Andamos para cima e para baixo dez dias em mar-aberto, procurando com atenção, mas, nunca mais conseguimos enxergar a ilha.

Se não encontrasse a ilha nos próximos dias, afundaria o navio do mesmo jeito, pouco me importando com a sorte daqueles cães marinhos, que me deviam a vida, mas gostariam de me matar e só me obedeciam, porque não tinham coragem de seguir sozinhos, pois mal sabiam a posição da estrelas, para se orientarem.

Fui me tornando cada dia mais sombrio e taciturno, desleixado com a aparência pessoal e as lides do navio. Só me interessava em beber até cair, ou acabar com todo o rum que me restava. Foi aproveitando um momento de autoflagelo, que meus mestres conseguiram dominar-me e prender no porão, assumindo o comando do navio, com apoio de toda a tripulação.

Mais por sorte, que por perícia, seguiram para o Norte e conseguiram chegar à Ilha da Madeira. Lá, trocaram dois botes por velas novas, com comerciantes judeus, que tentaram extorquir-lhes ouro, para que não nos denunciassem aos soldados espanhóis, da Ilha das canárias. Como não trazia ouro, o mestre Harris – que fora eleito o novo capitão – convidou os judeus a acompanharem-no até o navio, pois era lá que guardava o tesouro. Recusaram-se a acompanhá-lo; só entregariam as velas, quando Harris trouxesse o ouro. O capitão viu-se sem outra opção, a não ser executar os comerciantes, roubar as velas e desaparecer do porto o mais rápido possível. Eu, trancado atrás das grades onde transportavam os cavalos, fui forçado a voltar à Inglaterra, humilhado e destituído de qualquer direito, pobre, fracassado e prisioneiro dos meus próprios homens. Mal poderia imaginar que o pior de tudo ainda estaria por acontecer. Perdi três navios nessa viagem e, assim que pisei na Inglaterra, passei a ser perseguido pelo senhor Hetton – chefe aduaneiro de Hampton, e por um tal de Elliot, de Ratcliff, que financiou uma quarta parte de minha companhia. Harris vendeu a escuna e pagou a maioria das minhas dívidas.

Para não ser levado a julgamento pela morte dos judeus da Ilha da Madeira – que, no final, revelaram ser de origem inglesa – meu leal Jonathan Harris se viu forçado a dizer que eu é que cometera os crimes, depois d éter ficado louco.
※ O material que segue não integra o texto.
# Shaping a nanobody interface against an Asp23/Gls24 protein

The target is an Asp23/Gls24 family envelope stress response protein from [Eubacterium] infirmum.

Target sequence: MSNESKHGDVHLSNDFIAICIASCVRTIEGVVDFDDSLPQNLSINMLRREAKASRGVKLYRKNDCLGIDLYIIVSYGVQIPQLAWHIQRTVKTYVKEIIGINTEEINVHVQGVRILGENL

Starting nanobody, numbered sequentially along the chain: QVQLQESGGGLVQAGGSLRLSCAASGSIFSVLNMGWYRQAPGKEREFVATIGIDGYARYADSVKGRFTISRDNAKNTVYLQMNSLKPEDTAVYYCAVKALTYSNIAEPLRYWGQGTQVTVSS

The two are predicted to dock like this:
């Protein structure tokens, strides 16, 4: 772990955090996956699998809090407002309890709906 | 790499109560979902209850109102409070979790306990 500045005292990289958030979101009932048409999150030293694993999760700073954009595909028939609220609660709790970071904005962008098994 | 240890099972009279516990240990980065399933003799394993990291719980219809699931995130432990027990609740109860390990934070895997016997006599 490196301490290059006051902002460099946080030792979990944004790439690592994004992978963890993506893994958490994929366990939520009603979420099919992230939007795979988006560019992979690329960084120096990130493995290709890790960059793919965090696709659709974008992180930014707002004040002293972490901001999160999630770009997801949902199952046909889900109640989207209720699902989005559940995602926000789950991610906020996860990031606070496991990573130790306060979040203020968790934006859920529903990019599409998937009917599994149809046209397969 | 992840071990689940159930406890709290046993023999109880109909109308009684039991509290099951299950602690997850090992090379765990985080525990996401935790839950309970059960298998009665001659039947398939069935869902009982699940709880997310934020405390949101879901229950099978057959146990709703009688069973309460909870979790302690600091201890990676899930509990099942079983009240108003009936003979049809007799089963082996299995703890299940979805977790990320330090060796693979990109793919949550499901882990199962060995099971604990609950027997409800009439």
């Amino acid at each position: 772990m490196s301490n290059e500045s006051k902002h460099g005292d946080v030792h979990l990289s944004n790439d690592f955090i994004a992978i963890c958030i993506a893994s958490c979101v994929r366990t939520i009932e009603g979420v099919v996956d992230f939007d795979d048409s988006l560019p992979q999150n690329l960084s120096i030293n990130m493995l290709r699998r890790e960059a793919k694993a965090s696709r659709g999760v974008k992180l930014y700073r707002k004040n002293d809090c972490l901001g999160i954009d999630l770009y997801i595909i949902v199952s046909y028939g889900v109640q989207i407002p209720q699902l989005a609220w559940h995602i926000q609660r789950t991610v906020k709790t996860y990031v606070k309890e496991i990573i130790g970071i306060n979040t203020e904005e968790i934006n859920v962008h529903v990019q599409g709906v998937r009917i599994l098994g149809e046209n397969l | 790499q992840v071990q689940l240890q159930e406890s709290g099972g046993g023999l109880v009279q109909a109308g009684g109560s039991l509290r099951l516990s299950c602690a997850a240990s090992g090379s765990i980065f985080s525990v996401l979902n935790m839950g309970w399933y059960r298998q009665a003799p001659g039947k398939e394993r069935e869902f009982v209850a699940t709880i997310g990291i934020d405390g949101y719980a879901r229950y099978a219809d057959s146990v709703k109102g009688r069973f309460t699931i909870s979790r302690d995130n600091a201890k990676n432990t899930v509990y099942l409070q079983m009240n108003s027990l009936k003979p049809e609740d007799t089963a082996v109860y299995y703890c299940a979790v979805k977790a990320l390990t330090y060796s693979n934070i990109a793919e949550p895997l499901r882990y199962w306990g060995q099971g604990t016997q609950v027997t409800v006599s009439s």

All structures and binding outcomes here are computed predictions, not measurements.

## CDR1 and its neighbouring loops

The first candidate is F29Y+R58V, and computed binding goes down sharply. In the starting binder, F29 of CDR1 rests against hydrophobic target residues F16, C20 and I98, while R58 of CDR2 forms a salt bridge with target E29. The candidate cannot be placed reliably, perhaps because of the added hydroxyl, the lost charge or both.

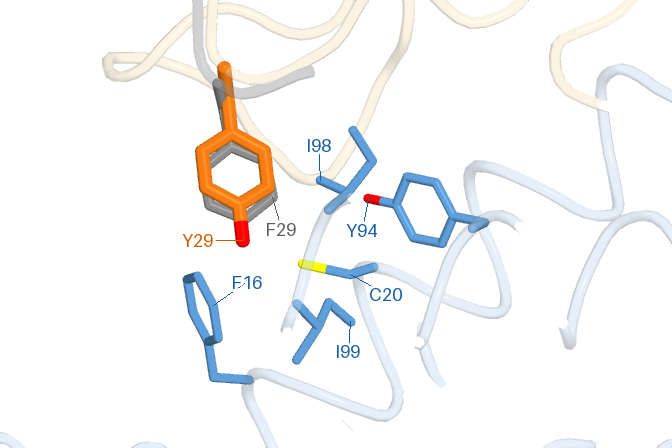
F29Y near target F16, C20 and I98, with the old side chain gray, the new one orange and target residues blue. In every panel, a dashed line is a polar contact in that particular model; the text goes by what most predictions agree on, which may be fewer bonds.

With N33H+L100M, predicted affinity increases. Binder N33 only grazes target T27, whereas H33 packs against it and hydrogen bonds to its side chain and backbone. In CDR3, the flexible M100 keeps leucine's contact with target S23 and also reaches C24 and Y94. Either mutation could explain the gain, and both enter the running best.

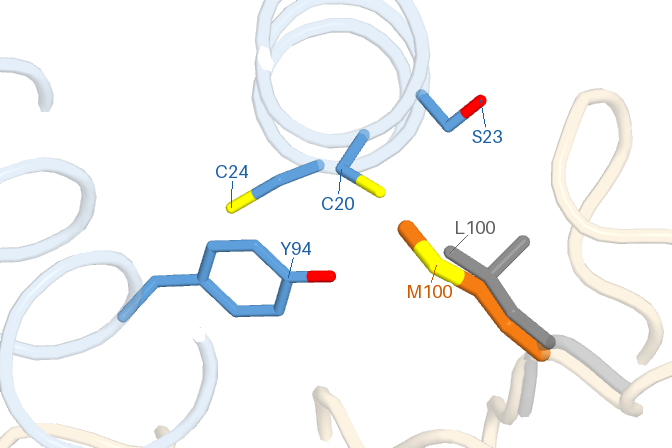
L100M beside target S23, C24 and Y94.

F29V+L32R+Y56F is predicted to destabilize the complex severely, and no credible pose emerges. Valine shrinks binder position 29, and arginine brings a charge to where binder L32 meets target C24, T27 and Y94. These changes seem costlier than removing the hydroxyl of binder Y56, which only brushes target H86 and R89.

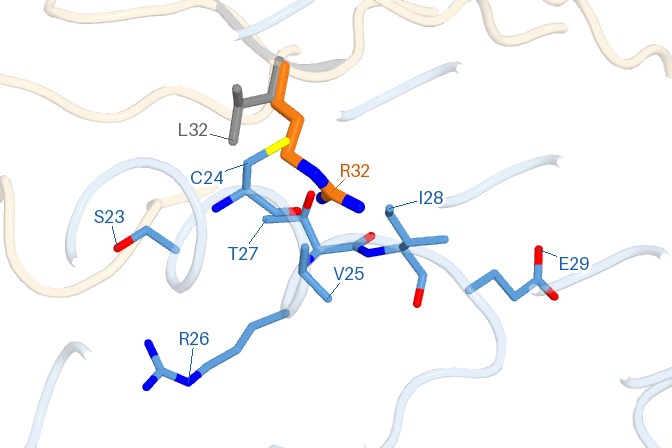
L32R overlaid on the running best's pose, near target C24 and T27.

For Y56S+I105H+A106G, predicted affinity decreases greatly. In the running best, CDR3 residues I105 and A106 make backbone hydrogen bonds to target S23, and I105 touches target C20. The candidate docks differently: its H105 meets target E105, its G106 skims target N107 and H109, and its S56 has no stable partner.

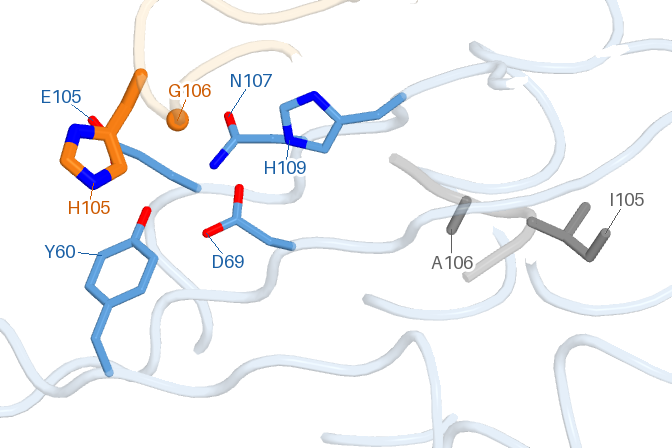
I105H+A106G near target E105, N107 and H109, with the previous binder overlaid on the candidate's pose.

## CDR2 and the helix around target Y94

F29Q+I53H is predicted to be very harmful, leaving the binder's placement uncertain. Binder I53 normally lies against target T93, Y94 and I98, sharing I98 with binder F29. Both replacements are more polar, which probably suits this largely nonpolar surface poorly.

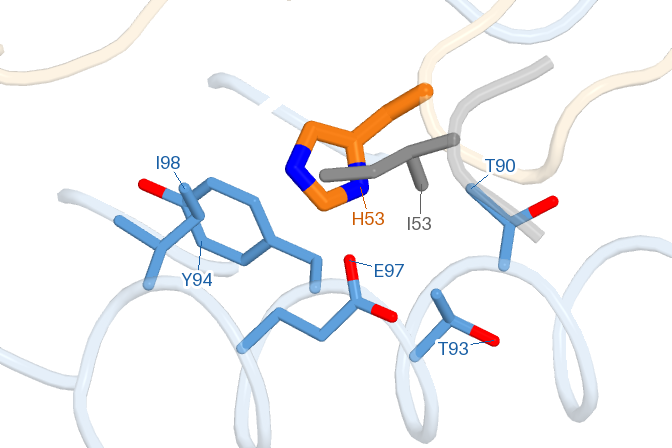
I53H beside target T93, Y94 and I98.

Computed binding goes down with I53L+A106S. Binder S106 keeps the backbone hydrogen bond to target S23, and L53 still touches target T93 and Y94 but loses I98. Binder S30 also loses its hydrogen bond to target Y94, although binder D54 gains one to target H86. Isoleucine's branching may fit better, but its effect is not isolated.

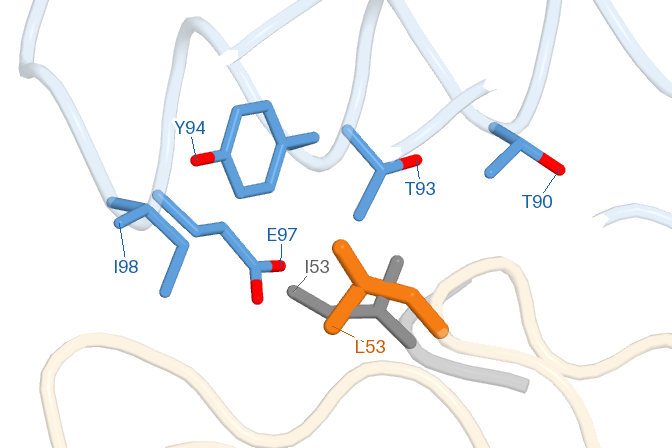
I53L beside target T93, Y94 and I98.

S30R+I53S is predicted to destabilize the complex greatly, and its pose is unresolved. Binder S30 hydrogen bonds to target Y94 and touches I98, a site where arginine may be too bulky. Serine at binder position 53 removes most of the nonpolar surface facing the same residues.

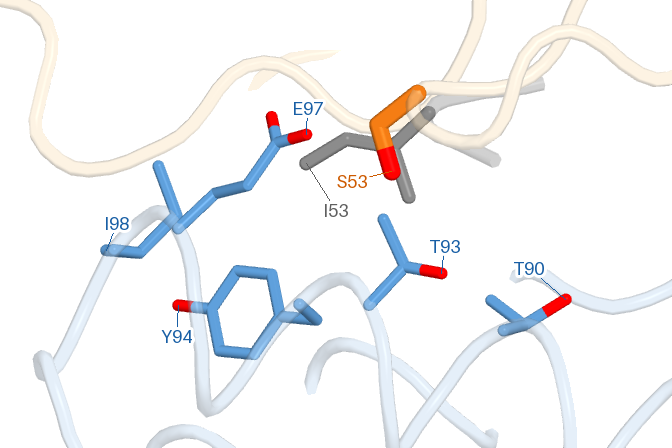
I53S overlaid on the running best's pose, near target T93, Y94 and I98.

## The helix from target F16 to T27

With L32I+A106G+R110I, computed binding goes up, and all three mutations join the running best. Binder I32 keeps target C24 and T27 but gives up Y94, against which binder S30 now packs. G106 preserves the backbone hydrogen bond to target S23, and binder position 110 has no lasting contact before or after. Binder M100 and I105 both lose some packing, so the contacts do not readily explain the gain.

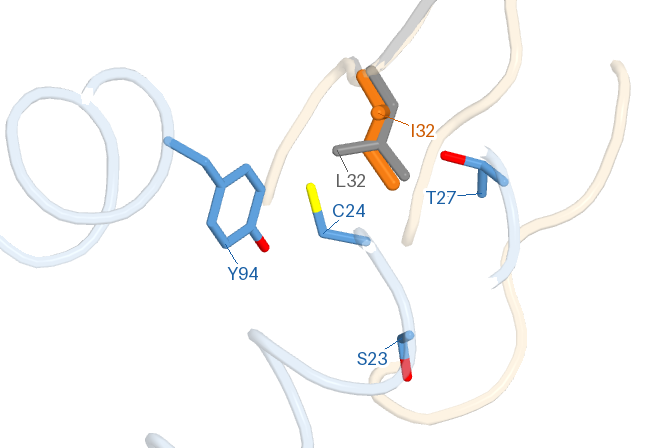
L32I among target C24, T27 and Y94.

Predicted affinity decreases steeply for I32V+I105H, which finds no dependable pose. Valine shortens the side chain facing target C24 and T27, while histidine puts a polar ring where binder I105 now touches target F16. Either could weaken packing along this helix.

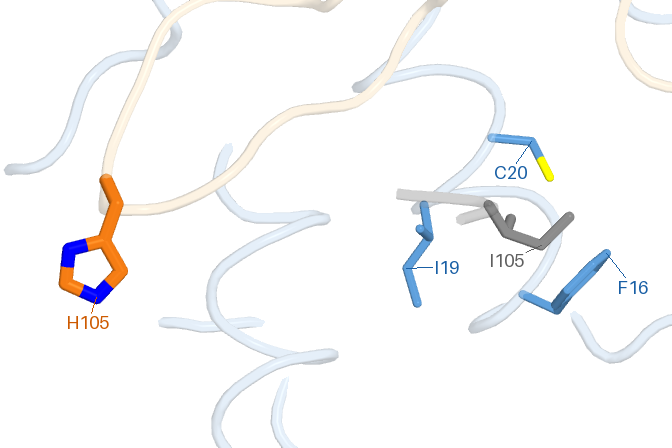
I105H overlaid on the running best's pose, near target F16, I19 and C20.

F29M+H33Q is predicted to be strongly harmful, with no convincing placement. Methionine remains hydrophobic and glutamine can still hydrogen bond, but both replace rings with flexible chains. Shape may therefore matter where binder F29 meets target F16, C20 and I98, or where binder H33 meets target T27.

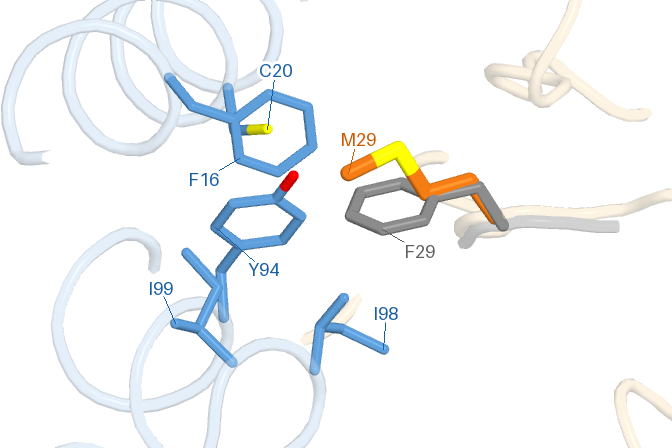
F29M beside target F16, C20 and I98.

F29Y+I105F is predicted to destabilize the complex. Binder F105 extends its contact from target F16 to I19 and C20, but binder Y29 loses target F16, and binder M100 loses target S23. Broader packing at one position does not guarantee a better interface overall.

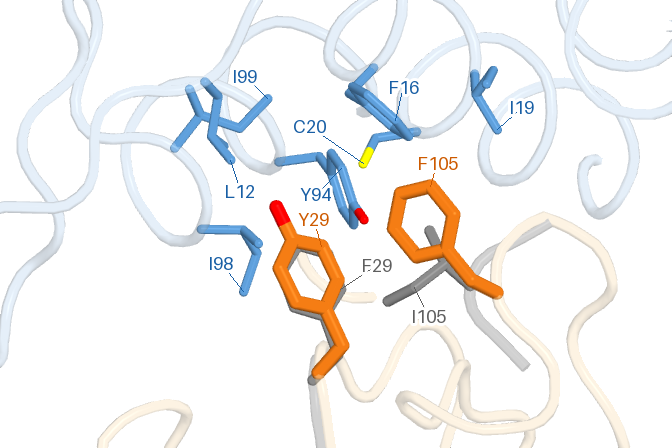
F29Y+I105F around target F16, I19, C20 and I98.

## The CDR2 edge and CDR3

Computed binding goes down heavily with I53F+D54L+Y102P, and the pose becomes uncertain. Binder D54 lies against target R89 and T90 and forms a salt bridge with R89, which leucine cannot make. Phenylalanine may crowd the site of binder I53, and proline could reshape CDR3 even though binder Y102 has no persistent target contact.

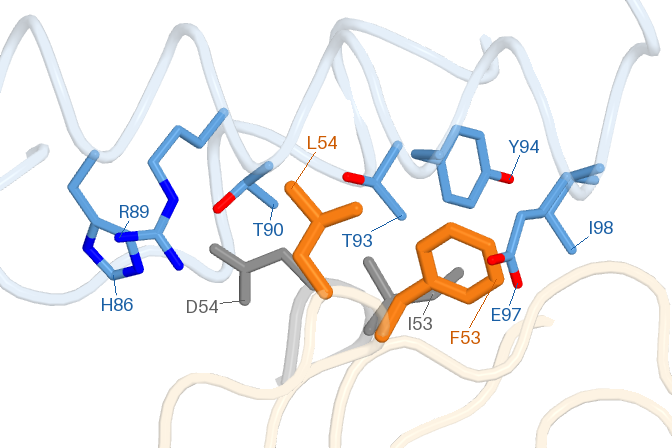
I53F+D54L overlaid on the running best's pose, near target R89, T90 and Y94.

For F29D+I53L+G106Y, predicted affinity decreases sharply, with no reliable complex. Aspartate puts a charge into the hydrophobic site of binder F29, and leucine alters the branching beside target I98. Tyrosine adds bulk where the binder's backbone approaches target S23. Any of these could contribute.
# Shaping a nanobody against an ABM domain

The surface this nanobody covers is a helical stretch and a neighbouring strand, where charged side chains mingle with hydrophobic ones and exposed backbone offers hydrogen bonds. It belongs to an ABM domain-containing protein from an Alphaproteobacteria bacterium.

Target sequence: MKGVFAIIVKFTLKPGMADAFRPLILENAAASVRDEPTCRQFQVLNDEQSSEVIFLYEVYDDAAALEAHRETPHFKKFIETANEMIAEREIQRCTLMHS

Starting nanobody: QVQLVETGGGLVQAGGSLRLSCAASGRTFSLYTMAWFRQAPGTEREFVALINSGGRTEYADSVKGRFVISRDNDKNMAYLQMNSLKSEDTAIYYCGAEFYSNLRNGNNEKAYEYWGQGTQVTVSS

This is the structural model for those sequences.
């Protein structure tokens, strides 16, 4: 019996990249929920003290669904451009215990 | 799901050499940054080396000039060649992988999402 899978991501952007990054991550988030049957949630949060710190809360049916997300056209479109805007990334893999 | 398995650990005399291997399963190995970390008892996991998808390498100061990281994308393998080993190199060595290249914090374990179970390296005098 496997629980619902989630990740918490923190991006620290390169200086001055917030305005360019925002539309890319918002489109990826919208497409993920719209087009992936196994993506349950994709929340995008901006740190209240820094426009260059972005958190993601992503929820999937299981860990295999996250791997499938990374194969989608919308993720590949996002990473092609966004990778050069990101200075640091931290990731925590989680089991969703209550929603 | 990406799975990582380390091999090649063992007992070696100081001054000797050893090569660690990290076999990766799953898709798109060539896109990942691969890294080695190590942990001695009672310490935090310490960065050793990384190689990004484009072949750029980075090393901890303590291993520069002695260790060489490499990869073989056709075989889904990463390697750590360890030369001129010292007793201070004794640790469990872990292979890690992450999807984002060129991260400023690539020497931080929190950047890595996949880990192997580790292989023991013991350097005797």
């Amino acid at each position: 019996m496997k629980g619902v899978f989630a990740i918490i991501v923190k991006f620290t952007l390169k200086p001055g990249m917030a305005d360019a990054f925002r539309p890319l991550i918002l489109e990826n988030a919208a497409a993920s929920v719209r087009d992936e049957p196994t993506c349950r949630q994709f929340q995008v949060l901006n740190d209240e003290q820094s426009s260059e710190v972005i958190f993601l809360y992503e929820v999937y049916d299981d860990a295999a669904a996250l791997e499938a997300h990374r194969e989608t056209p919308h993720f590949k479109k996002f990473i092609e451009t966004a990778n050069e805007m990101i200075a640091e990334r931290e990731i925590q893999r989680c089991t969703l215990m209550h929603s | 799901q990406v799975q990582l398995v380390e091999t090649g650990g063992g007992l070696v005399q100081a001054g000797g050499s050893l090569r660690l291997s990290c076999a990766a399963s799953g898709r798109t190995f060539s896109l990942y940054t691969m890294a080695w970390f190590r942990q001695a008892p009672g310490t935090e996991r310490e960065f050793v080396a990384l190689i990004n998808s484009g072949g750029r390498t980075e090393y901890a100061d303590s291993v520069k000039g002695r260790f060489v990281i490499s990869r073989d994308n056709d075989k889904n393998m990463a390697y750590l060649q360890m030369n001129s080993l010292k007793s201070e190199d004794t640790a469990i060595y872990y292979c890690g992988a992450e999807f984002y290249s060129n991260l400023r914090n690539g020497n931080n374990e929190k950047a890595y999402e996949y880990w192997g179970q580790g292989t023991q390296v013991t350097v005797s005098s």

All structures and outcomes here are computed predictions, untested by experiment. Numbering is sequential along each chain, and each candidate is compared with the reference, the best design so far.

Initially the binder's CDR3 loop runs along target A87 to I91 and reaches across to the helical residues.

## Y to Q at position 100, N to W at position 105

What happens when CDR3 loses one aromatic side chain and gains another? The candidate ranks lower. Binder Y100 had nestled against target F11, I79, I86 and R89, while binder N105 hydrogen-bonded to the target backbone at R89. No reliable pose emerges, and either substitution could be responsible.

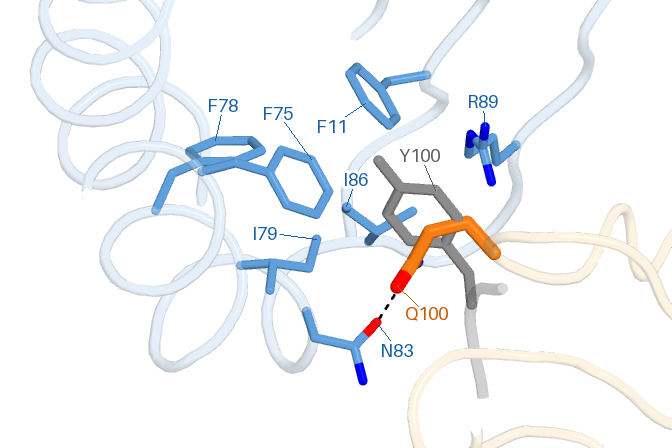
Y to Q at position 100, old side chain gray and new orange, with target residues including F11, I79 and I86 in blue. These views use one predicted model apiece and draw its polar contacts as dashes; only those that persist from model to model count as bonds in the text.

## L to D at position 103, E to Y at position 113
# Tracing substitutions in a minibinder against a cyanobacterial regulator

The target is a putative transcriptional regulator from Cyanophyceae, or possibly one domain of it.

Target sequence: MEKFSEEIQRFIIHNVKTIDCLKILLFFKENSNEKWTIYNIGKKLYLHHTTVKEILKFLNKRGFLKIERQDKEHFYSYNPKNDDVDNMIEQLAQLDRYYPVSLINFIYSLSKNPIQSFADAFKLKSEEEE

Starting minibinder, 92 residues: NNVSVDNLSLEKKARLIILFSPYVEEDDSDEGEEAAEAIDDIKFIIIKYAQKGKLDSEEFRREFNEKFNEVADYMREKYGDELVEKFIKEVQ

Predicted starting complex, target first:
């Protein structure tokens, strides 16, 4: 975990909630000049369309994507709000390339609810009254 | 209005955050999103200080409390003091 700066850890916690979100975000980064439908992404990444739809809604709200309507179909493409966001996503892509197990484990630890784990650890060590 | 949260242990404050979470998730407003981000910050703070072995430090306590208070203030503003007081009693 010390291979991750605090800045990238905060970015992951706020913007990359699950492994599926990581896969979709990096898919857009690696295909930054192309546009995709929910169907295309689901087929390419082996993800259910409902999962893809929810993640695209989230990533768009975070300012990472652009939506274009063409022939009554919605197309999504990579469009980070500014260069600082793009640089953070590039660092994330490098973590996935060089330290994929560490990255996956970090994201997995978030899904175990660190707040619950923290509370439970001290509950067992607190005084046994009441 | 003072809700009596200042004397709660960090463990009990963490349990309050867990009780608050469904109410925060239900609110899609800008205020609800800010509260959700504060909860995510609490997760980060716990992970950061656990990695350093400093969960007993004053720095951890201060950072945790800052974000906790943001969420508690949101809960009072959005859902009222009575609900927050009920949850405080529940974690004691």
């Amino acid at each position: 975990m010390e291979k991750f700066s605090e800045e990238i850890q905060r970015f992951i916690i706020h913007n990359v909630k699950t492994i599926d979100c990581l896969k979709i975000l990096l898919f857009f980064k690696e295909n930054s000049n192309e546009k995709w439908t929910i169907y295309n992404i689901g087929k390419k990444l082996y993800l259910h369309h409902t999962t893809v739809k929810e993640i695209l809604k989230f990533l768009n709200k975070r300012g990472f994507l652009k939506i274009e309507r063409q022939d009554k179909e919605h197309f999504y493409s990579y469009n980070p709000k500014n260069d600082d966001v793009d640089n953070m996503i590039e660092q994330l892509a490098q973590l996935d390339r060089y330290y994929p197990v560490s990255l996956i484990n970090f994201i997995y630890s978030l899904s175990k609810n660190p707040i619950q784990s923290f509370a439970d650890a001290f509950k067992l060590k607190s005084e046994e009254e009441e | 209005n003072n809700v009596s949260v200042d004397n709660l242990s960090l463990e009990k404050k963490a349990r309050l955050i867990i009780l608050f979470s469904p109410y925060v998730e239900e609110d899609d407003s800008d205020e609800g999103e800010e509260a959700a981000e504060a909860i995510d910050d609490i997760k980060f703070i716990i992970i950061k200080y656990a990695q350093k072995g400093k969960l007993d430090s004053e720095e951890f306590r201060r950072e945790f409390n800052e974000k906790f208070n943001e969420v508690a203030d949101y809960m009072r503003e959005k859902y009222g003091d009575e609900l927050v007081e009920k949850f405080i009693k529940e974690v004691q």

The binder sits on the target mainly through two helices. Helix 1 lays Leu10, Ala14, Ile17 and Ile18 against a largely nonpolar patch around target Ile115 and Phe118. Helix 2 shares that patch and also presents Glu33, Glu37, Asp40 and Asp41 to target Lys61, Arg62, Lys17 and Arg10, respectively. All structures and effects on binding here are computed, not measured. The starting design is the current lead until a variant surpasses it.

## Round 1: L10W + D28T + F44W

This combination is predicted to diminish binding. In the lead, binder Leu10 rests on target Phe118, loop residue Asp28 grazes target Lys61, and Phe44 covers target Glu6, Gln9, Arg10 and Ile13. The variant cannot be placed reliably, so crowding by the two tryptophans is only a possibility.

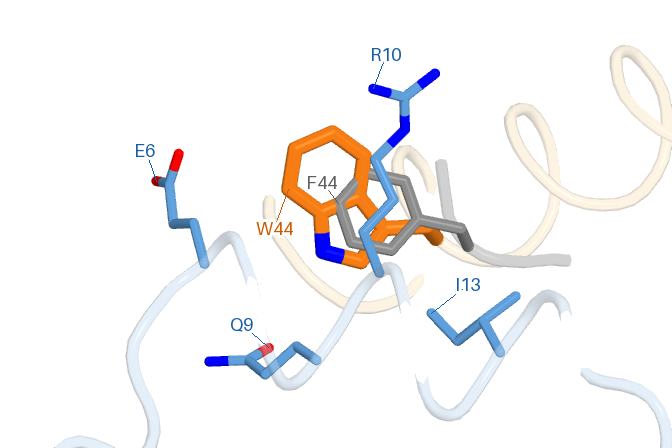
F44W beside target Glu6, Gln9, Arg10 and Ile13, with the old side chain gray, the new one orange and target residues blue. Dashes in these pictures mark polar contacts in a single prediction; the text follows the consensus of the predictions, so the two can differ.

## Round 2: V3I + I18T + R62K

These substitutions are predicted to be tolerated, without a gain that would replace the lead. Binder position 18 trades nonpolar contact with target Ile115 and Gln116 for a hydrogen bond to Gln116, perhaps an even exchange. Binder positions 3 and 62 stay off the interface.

Harris destacou que foi justamente por isso que ele assumira o comando da Companhia em meu lugar. Portanto, ele era inocente e eu não poderia ser responsabilizado pelos meus atos, por estar de miolo mole.

A justiça de Sua Majestade concordou, mas exigiu que eu passasse o resto dos meus dias confinado em prisão domiciliar. Revogaram minha licença de marinheiro e também perdi meus direitos comerciais, sendo proibido de manter qualquer interesse ou participação em Companhia da Marinha Mercante. Essa nada edificante aventura pelos Mares do Sul fechou as portas do Sete Mares para mim”.

 

Autor: Correia da Fonseca
Fonte: Textos de História Militar do Espírito Santo – Coleção João Bonino Moreira – vol. 3
Compilação por: Getúlio Marcos Pereira Neves. Vitória, 2008.